Shown in Figure 3 is the distribution of the optimized 22 features. It is again straightforward to see that 16 (72.72%) features were from the pathway graph, among which 8 (36.36%) features were from the 9-th feature group, reaching the same conclusion as that in Section 3.1.

Figure 3

Distribution of the optimized 22 features. See the text in Section 3.2 for further explanation.

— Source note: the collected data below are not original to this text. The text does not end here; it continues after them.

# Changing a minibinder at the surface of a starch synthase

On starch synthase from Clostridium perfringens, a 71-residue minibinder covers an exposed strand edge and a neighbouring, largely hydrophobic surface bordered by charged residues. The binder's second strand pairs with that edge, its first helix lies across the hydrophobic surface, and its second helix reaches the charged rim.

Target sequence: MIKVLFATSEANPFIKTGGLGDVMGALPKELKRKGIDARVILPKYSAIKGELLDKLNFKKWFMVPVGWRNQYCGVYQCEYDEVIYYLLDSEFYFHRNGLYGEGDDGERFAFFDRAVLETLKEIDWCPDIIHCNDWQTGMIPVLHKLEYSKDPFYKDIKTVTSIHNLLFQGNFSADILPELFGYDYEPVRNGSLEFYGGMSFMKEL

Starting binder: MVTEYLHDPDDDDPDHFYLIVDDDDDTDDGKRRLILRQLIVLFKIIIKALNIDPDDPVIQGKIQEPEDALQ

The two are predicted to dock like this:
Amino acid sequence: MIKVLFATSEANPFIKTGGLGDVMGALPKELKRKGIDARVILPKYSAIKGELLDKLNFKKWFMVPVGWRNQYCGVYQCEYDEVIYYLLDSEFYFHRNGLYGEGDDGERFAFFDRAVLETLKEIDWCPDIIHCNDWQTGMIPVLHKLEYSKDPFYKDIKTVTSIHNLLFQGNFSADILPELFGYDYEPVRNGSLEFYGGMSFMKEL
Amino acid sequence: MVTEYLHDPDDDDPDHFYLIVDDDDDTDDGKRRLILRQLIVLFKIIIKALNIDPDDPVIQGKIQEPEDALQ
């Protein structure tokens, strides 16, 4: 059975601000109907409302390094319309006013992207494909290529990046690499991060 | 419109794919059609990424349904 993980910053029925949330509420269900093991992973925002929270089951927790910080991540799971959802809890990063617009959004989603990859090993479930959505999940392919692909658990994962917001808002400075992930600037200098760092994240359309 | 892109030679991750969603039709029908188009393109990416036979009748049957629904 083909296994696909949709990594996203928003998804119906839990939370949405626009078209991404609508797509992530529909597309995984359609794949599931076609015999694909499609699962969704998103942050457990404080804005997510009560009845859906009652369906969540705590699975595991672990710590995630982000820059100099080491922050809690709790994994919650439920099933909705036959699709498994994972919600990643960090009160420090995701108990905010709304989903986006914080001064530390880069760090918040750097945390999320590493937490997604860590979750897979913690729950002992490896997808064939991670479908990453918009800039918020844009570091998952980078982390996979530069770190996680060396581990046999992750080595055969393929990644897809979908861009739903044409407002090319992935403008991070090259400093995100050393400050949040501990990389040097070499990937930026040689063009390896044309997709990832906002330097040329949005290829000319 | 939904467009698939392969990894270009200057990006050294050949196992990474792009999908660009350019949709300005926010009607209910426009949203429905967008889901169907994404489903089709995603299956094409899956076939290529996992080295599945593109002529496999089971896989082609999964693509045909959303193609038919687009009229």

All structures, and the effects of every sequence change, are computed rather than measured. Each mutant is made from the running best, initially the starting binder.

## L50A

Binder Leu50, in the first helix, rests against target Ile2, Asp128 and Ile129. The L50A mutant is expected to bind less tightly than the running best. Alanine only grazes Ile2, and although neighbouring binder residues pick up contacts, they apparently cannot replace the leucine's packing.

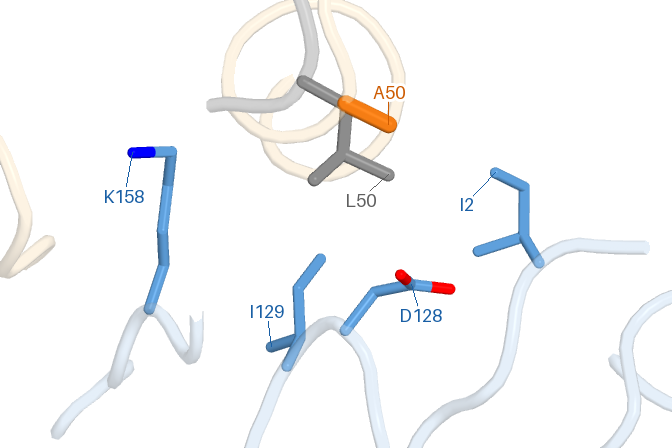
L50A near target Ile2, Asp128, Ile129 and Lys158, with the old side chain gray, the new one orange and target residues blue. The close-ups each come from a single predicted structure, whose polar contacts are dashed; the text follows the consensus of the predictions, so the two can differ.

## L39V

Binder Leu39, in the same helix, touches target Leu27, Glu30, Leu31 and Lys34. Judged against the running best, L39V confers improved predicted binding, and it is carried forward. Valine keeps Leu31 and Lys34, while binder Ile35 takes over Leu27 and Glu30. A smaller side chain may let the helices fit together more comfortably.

3.3. Analysis of the important features

In this work, we present a novel KEGG pathway network analysis method based on hybrid properties, the graph properties and biochemical and physicochemical properties. It was found that the features contributing most in forming pathways were the “out_local_density” and “in_local_density”, both of which were involved with the change of the number of the edges when different weight cutoffs were applied to the graph. Therefore, more edges might remain in the positive graph when higher weight cutoffs were applied. The other graph feature with more contribution to the pathway is the “topological mean”, reflecting various proteins topologies in the regulatory pathway. For a non-broken graph, linear graph (proteins in the graph form a linear path) has a minimum topological mean, while a complete graph has a maximum topological mean. A densely-connected graph always has higher topological mean, indicating a higher likelihood to form a regulatory pathway. The “in_degree_variance”, “out_degree_variance”, and “out_degree_correlation_max” represent the difference of similarity between each of the protein pairs. Most of the forefront features with the dominant contribution are graph features, indicating that graph features are the most important ones. The biochemical and physicochemical properties, including “polarity_composition_P_max”, “secondary_structure_distribution_P-1.0_mean”, “secondary_structure_distribution_P-1.0_max”, “secondary_structure_distribution_P-0.0_max”, “polarizability_distribution_N-1.0_max”, and “AA_composition_ C_mean” also had considerable contributions in determining the regulatory networks. The distribution of the polarity of proteins structures had strong impact on the conformation of proteins, and hence their interactions as well as their binding sites.

4. Conclusions

We analyzed 352 features extracted from each of the generated positive pathways and negative pathways. Of the 352 features, 88 were graph ones, meaning that each pathway was treated as a graph; and 264 were derived from protein biological properties. The mRMR (minimum redundancy maximum relevance) and IFS (incremental feature selection) techniques were employed to analyze these features. Nearest neighbor algorithm and jackknife test were used to evaluate the accuracy of our model in searching for the positive pathways. As a result, 22 features were found to be the important features for the classification. These findings might be of use for stimulating further studies on such an important and challenging topic.